Having developed his stromal cell-based culture systems, Ton was intrigued by the emerging technique of using stromal cells to also grow T cell progenitors. Therefore, he again focussed his attention on T cells. With his critical eye, he realised that there were deficiencies in the culture system being used and for many years, Ton and his laboratory worked on developing an alternative culture system completely free of stromal cells using recombinant proteins only. This they have done and the system is affectionately called “the plastic thymus”.

Using cells grown with such a system, it was now possible to reconstitute mice with cultured and genetically-modified T cell progenitors. However, the phenomenon of autoimmunity, initially observed during his PhD, was again encountered. This time there was T cell autoimmunity due to a lack of regulatory T cells in the host and autoantibodies developed from B cells. Very recently, the laboratory has been able to show that there are two possible origins of such “bad” B cells in GvHD. The first is that they are generated with an already self-reactive receptor which then mutates to recognise self-molecules more avidly. The second is that they develop from cells which initially recognised a non-self antigen but which then mutate to now recognise self.

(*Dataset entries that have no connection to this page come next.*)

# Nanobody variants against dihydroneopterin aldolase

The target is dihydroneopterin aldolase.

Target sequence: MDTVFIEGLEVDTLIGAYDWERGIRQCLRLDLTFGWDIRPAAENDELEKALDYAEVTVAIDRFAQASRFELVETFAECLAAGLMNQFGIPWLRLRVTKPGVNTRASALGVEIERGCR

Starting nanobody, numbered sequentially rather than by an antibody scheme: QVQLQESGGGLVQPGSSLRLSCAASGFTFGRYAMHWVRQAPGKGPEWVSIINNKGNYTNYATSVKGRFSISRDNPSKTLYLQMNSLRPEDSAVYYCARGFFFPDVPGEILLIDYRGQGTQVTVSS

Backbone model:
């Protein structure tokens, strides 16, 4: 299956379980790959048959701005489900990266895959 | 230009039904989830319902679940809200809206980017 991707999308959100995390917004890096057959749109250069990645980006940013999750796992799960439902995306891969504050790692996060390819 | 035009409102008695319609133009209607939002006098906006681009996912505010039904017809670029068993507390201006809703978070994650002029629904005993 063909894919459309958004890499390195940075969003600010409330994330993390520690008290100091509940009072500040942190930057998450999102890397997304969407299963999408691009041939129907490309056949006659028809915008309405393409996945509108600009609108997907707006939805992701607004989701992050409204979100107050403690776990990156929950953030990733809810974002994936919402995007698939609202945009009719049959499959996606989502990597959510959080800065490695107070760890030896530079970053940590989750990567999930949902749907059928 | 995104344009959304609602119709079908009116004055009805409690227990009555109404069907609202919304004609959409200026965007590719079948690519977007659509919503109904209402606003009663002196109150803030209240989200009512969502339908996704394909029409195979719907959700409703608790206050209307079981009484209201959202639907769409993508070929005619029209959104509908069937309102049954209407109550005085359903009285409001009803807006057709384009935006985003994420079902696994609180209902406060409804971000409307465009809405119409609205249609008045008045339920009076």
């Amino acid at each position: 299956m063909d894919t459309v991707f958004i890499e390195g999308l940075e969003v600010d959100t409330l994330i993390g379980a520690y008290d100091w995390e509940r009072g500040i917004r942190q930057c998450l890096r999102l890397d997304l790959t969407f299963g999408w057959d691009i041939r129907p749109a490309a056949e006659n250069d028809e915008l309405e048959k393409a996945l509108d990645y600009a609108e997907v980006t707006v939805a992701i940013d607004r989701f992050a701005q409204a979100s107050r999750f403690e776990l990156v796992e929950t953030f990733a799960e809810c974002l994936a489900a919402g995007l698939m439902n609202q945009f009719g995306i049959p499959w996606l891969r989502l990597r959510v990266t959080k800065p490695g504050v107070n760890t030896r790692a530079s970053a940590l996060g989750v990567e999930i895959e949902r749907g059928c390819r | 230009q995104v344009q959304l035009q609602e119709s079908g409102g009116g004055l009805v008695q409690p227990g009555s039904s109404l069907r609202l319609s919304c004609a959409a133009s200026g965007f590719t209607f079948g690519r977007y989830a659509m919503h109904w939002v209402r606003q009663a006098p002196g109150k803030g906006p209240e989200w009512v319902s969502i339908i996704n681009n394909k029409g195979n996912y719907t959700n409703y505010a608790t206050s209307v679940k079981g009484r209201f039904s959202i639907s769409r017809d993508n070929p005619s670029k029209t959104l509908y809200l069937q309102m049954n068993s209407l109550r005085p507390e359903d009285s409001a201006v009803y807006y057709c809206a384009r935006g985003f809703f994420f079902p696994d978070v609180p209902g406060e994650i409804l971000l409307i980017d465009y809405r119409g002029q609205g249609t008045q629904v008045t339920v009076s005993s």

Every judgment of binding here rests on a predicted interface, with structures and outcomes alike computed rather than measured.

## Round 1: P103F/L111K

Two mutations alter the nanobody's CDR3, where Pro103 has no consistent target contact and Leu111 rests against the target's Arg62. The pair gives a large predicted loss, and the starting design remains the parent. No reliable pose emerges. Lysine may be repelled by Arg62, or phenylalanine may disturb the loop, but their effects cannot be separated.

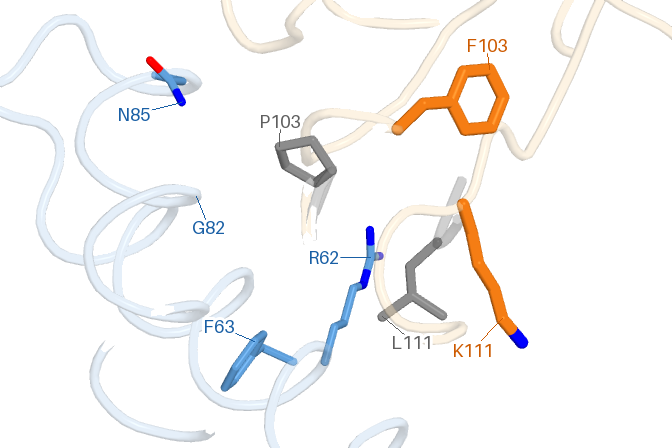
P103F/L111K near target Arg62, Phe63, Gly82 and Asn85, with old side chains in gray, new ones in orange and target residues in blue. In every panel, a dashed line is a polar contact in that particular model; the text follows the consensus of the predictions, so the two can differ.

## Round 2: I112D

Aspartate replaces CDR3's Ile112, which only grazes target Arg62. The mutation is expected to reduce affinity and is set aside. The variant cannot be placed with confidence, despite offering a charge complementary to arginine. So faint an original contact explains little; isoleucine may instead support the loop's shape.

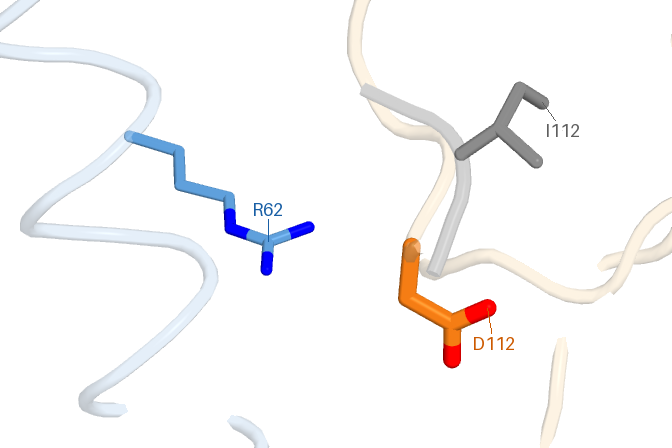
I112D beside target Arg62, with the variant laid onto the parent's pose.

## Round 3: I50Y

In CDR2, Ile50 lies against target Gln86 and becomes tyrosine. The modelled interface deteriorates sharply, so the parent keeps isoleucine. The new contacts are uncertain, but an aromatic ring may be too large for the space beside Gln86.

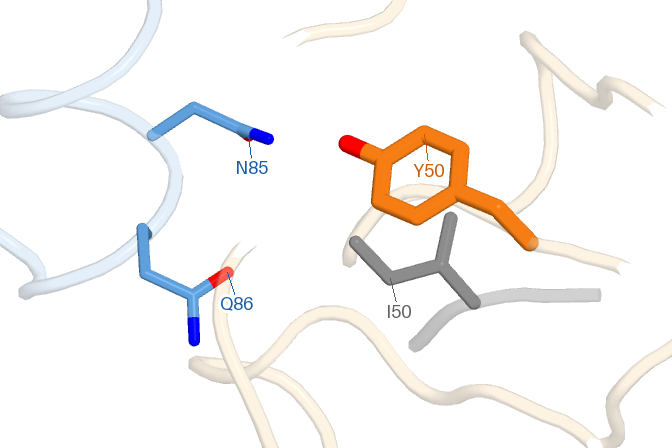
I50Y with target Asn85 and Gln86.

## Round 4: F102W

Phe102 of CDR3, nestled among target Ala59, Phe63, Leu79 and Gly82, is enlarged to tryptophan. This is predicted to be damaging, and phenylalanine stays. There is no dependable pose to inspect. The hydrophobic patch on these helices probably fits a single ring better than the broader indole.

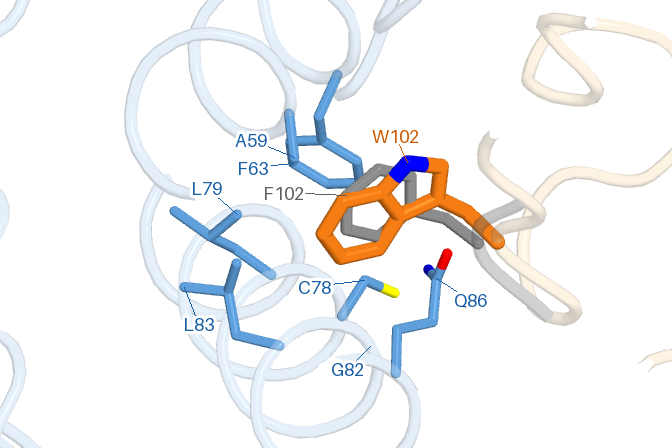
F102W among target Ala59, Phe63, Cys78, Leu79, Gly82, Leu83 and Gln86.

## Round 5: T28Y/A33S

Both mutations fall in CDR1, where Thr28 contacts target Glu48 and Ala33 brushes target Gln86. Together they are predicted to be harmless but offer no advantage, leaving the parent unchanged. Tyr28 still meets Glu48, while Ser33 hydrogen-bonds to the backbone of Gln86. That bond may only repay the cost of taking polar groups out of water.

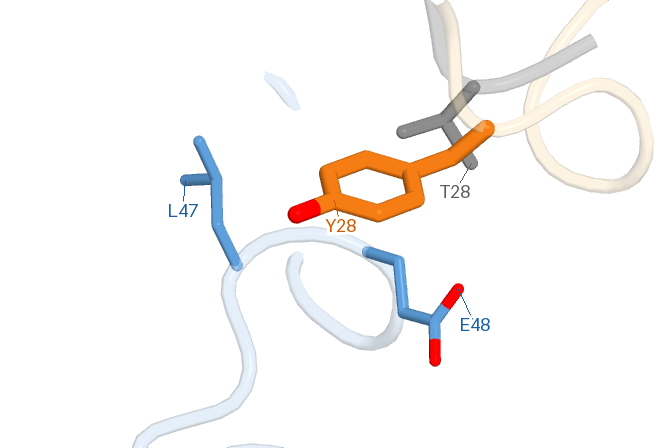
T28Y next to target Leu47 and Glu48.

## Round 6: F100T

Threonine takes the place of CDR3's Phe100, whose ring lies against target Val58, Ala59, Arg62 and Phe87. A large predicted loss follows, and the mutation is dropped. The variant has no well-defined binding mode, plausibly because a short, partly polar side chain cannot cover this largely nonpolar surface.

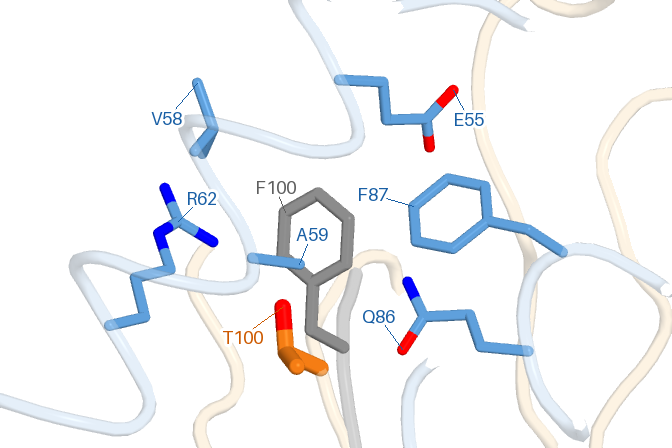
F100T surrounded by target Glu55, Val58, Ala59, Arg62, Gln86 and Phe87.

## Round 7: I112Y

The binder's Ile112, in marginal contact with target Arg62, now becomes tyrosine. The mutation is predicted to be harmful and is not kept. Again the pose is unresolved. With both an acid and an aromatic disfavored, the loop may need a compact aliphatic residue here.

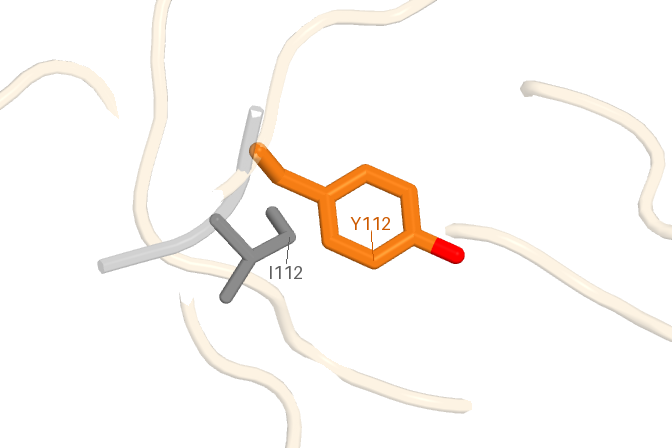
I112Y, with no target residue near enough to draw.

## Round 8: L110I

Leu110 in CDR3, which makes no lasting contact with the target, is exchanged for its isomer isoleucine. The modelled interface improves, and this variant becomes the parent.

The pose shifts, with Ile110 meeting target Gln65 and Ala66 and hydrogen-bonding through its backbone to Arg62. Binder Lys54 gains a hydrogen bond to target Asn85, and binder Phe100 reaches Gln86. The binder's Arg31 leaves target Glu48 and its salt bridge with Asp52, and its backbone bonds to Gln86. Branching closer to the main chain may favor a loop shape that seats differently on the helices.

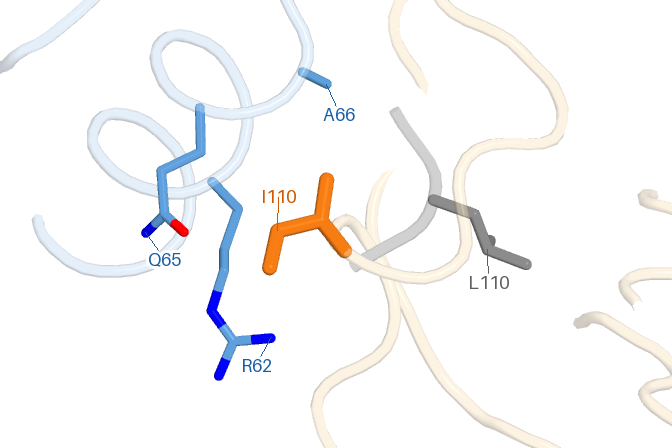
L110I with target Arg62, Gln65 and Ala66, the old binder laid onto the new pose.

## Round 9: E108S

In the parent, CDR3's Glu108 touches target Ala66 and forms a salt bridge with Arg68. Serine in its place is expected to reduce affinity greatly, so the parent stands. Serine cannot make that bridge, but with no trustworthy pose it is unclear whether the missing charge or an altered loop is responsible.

Therefore, in some ways, Ton’s scientific career went full circle.  

As a scientist and teacher, there are many features that characterise our colleague “Ton”. The first of these was his hard work - he worked long hours. Ton was the consummate experimentalist maintaining absolute and constant passion for his science until very shortly before his death. Most visitors were surprised when they saw an eminent senior research scientist actually at the bench culturing, staining or analysing cells, handling mice or operating a cell sorter!

One of Ton’s greatest attributes was his scientific generosity; the sharing of ideas is a rare quality among scientists. As a university Professor, Ton was an inspirational teacher presenting immunology in the most-simple way. Ton’s sense of humour was all pervasive. Who can forget conversations with Ton about almost any topic - they were full of laughter and amusing anecdotes.

As well as his numerous publications, Ton’s legacy is having mentored a whole generation of scientists whose careers were either started, or influenced by his work. This includes the two DECIDE ESR’s lucky enough to have been working in Ton’s laboratory.

For the DECIDE consortium, Ton was its Director of Research and he fulfilled this role with his inimitable energy and scientific rigour. All ESR’s were always most appreciative of his comments and suggestions regarding their projects. He was a genuine “Doktorvater” or scientific father of ESR’s.

It is still difficult to believe that we will no longer hear Ton’s voice.